**What you will do**
Starting at the line that contains "Every structure and outcome" and stopping at the line that contains "Predicted complex (target, then", restate each line of the records below exactly. Omit the pictures.

BEGIN Exercise input

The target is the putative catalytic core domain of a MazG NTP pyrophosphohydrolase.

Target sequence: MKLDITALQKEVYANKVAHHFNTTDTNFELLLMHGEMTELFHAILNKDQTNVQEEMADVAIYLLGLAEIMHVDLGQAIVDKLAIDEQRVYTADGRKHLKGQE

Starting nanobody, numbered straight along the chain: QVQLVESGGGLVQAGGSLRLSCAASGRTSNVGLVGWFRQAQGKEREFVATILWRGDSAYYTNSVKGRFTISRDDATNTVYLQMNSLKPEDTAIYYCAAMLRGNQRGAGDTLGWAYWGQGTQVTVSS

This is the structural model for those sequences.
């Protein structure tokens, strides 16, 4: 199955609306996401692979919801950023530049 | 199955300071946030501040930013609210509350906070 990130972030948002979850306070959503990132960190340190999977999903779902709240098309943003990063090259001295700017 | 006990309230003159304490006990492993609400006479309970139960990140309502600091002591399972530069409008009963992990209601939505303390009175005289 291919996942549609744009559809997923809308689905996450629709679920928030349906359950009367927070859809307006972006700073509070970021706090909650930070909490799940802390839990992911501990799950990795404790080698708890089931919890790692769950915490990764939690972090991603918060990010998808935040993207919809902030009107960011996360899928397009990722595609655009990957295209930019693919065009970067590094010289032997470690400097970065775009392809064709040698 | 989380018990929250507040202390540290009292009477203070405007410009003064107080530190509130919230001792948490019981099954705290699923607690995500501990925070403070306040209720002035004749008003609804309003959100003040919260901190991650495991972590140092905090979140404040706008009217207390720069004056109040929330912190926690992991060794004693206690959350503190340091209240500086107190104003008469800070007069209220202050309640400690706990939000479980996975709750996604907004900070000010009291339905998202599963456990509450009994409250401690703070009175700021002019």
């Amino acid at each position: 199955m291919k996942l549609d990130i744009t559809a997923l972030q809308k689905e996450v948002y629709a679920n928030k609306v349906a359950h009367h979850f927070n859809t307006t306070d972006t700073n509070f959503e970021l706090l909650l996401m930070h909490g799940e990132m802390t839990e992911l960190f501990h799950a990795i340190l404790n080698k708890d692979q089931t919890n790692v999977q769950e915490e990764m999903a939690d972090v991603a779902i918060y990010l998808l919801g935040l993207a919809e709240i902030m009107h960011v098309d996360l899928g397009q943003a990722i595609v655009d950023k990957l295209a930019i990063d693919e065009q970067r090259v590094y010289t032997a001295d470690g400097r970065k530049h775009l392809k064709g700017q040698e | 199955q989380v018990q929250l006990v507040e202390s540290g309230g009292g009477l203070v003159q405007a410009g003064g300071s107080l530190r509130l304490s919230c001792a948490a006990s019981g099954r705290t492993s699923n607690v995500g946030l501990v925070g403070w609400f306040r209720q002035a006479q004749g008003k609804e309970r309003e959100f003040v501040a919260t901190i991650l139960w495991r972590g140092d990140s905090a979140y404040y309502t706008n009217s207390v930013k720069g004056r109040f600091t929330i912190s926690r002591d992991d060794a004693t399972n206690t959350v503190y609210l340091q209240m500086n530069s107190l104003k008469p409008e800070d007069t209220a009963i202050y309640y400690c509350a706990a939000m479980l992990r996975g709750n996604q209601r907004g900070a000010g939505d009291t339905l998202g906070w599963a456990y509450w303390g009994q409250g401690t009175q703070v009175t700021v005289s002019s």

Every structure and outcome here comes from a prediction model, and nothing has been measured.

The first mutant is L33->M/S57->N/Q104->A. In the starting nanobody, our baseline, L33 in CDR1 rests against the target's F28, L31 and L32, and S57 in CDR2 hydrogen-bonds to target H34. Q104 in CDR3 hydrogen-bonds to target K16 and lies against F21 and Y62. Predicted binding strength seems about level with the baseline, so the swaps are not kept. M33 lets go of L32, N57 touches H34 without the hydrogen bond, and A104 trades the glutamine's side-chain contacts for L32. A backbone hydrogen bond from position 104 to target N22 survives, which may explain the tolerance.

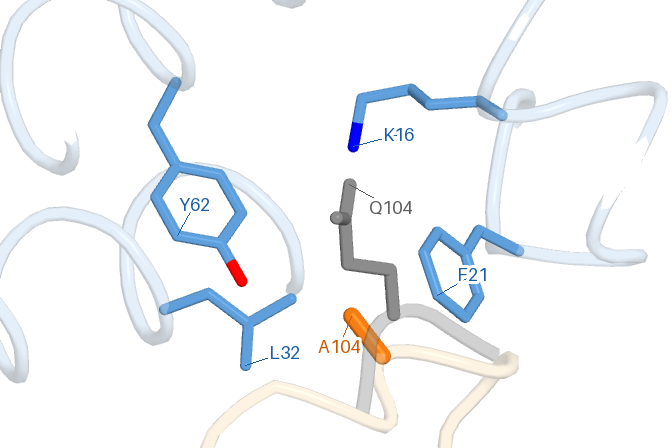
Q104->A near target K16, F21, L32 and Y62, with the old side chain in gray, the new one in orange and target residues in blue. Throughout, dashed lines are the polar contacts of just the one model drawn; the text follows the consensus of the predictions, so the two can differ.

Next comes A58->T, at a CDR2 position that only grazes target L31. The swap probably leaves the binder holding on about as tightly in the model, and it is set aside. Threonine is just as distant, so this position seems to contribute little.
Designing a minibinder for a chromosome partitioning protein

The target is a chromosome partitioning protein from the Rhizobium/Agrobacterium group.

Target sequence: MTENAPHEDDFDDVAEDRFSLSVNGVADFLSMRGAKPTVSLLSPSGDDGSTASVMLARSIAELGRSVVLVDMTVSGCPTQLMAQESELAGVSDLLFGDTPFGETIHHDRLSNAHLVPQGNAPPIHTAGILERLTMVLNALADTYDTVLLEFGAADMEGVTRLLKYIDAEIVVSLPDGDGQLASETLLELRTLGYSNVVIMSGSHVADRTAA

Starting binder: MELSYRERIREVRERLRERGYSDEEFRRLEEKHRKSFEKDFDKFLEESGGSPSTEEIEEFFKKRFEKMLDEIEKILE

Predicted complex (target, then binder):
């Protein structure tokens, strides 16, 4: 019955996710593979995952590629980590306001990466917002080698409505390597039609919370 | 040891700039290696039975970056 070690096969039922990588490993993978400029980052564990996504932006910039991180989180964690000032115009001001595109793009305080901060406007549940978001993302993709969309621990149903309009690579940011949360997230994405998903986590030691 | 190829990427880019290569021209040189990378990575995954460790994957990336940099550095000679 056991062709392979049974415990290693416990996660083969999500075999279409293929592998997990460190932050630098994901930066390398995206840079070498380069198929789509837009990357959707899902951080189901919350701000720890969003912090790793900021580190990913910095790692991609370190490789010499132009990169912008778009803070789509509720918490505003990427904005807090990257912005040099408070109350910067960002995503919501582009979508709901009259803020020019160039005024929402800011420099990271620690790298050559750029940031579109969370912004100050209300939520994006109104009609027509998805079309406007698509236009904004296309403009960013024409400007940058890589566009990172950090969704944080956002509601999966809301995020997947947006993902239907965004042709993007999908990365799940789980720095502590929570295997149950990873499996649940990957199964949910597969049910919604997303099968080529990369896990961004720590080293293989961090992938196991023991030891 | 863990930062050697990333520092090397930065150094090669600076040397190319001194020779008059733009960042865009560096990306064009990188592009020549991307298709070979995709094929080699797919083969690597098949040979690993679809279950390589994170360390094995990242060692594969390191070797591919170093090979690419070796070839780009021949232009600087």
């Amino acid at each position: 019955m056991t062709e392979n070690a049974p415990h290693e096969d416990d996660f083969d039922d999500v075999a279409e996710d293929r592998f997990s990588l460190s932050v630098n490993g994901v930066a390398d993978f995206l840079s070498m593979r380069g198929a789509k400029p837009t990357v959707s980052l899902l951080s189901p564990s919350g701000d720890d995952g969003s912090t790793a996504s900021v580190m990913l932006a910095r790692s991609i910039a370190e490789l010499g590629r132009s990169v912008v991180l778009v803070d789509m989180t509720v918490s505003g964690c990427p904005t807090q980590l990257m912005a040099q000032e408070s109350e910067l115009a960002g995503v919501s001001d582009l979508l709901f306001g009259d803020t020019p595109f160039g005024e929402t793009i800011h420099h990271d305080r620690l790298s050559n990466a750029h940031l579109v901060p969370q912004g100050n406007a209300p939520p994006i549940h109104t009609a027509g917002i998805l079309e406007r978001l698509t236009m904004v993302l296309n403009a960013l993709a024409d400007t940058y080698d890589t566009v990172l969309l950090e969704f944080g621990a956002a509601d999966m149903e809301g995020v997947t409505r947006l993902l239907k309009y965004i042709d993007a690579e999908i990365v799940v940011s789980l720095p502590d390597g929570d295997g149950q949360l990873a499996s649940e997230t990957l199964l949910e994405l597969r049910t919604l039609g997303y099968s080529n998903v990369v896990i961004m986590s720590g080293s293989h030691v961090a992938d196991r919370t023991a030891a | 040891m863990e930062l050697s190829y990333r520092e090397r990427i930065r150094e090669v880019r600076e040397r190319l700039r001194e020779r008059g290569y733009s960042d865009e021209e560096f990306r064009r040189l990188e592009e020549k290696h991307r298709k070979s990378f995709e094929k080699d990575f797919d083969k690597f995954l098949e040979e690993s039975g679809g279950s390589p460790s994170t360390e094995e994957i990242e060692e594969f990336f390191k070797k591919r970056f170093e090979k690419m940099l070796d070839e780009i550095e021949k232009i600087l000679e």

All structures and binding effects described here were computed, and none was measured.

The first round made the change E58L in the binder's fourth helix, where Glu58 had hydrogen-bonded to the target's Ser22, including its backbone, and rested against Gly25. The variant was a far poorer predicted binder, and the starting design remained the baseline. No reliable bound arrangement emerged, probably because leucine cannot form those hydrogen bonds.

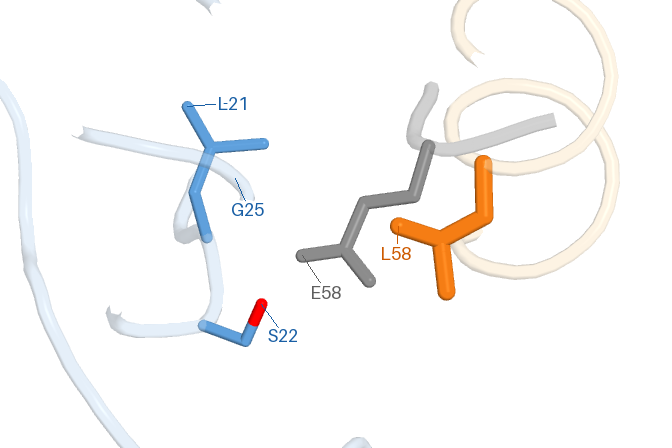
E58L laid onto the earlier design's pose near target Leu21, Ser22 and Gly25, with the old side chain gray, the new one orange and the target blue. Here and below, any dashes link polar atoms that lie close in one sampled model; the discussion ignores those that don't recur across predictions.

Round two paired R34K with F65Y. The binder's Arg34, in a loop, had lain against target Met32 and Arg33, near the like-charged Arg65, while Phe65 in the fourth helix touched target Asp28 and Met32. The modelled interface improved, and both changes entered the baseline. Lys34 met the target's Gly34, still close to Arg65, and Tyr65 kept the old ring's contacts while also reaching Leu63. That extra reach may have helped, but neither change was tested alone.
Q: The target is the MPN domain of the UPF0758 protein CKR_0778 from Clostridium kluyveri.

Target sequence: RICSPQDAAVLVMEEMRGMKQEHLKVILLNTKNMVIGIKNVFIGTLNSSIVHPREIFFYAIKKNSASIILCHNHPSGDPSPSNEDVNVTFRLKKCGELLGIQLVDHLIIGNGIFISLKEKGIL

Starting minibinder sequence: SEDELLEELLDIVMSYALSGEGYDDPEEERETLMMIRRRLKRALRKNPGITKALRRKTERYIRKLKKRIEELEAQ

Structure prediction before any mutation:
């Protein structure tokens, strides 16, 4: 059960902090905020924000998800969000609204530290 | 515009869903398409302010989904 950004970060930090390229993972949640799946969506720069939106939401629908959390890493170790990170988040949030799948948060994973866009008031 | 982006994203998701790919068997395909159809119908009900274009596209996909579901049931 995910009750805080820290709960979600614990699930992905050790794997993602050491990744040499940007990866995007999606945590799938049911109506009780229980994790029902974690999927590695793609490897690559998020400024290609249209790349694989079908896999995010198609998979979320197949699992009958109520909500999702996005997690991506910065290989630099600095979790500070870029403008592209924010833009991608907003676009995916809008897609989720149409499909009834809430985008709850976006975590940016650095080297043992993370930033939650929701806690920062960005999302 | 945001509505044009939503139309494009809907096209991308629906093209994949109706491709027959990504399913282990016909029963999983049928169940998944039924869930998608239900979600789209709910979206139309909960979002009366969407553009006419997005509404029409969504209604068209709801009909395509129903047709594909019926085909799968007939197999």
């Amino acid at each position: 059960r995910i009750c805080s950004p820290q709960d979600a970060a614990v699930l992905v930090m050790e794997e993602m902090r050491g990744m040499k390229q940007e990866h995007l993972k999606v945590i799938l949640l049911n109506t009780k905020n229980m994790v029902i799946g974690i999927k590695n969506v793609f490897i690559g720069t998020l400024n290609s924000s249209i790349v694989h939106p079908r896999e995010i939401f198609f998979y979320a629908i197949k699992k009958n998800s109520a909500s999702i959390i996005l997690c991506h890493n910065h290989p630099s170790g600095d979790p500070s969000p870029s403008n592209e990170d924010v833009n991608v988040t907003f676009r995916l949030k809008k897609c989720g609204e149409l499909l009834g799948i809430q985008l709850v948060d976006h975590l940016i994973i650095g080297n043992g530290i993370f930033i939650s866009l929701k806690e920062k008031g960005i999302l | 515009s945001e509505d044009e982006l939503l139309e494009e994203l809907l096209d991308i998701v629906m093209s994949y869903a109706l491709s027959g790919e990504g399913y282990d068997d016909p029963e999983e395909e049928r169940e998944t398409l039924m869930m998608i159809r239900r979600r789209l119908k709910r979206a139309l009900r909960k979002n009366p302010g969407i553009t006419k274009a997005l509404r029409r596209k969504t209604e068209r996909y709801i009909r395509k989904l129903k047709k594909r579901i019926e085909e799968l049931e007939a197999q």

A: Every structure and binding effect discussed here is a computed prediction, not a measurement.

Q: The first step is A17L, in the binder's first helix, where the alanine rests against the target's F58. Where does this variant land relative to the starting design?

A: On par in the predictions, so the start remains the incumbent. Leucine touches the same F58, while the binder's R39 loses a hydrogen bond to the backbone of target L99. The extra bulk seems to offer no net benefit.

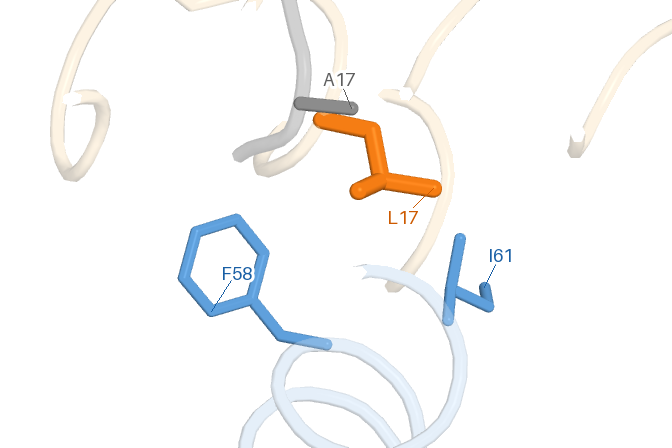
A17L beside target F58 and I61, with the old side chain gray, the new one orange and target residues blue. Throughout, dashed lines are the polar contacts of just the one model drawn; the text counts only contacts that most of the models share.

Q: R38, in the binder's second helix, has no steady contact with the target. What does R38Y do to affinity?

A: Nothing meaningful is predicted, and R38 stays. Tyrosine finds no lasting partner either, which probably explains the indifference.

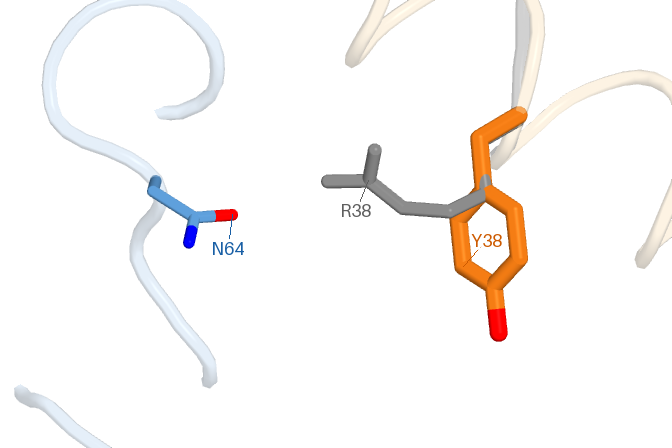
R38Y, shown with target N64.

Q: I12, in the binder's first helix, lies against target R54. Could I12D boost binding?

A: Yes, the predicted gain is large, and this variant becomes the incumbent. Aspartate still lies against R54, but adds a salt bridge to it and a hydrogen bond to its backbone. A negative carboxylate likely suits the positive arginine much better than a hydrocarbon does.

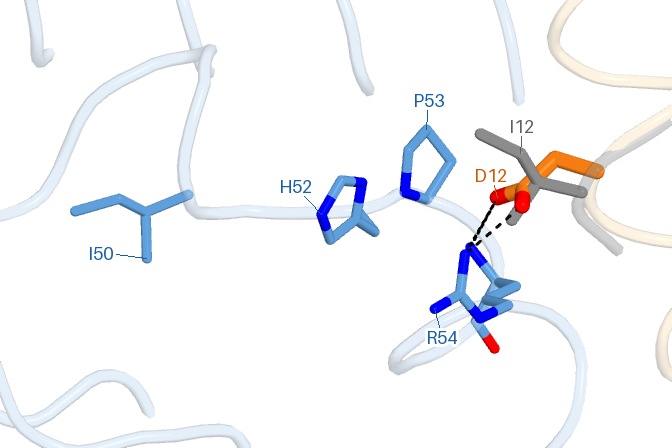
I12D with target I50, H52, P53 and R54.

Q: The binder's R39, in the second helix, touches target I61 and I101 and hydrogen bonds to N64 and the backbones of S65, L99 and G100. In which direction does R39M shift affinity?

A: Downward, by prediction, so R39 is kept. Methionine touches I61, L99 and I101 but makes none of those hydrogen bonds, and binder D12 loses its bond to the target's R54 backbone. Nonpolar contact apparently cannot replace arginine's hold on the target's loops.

END Exercise input

**Exercise answer**
Every structure and outcome here comes from a prediction model, and nothing has been measured.

The first mutant is L33->M/S57->N/Q104->A. In the starting nanobody, our baseline, L33 in CDR1 rests against the target's F28, L31 and L32, and S57 in CDR2 hydrogen-bonds to target H34. Q104 in CDR3 hydrogen-bonds to target K16 and lies against F21 and Y62. Predicted binding strength seems about level with the baseline, so the swaps are not kept. M33 lets go of L32, N57 touches H34 without the hydrogen bond, and A104 trades the glutamine's side-chain contacts for L32. A backbone hydrogen bond from position 104 to target N22 survives, which may explain the tolerance.

Q104->A near target K16, F21, L32 and Y62, with the old side chain in gray, the new one in orange and target residues in blue. Throughout, dashed lines are the polar contacts of just the one model drawn; the text follows the consensus of the predictions, so the two can differ.

Next comes A58->T, at a CDR2 position that only grazes target L31. The swap probably leaves the binder holding on about as tightly in the model, and it is set aside. Threonine is just as distant, so this position seems to contribute little.
Designing a minibinder for a chromosome partitioning protein

The target is a chromosome partitioning protein from the Rhizobium/Agrobacterium group.

Target sequence: MTENAPHEDDFDDVAEDRFSLSVNGVADFLSMRGAKPTVSLLSPSGDDGSTASVMLARSIAELGRSVVLVDMTVSGCPTQLMAQESELAGVSDLLFGDTPFGETIHHDRLSNAHLVPQGNAPPIHTAGILERLTMVLNALADTYDTVLLEFGAADMEGVTRLLKYIDAEIVVSLPDGDGQLASETLLELRTLGYSNVVIMSGSHVADRTAA

Starting binder: MELSYRERIREVRERLRERGYSDEEFRRLEEKHRKSFEKDFDKFLEESGGSPSTEEIEEFFKKRFEKMLDEIEKILE

Predicted complex (target, then binder):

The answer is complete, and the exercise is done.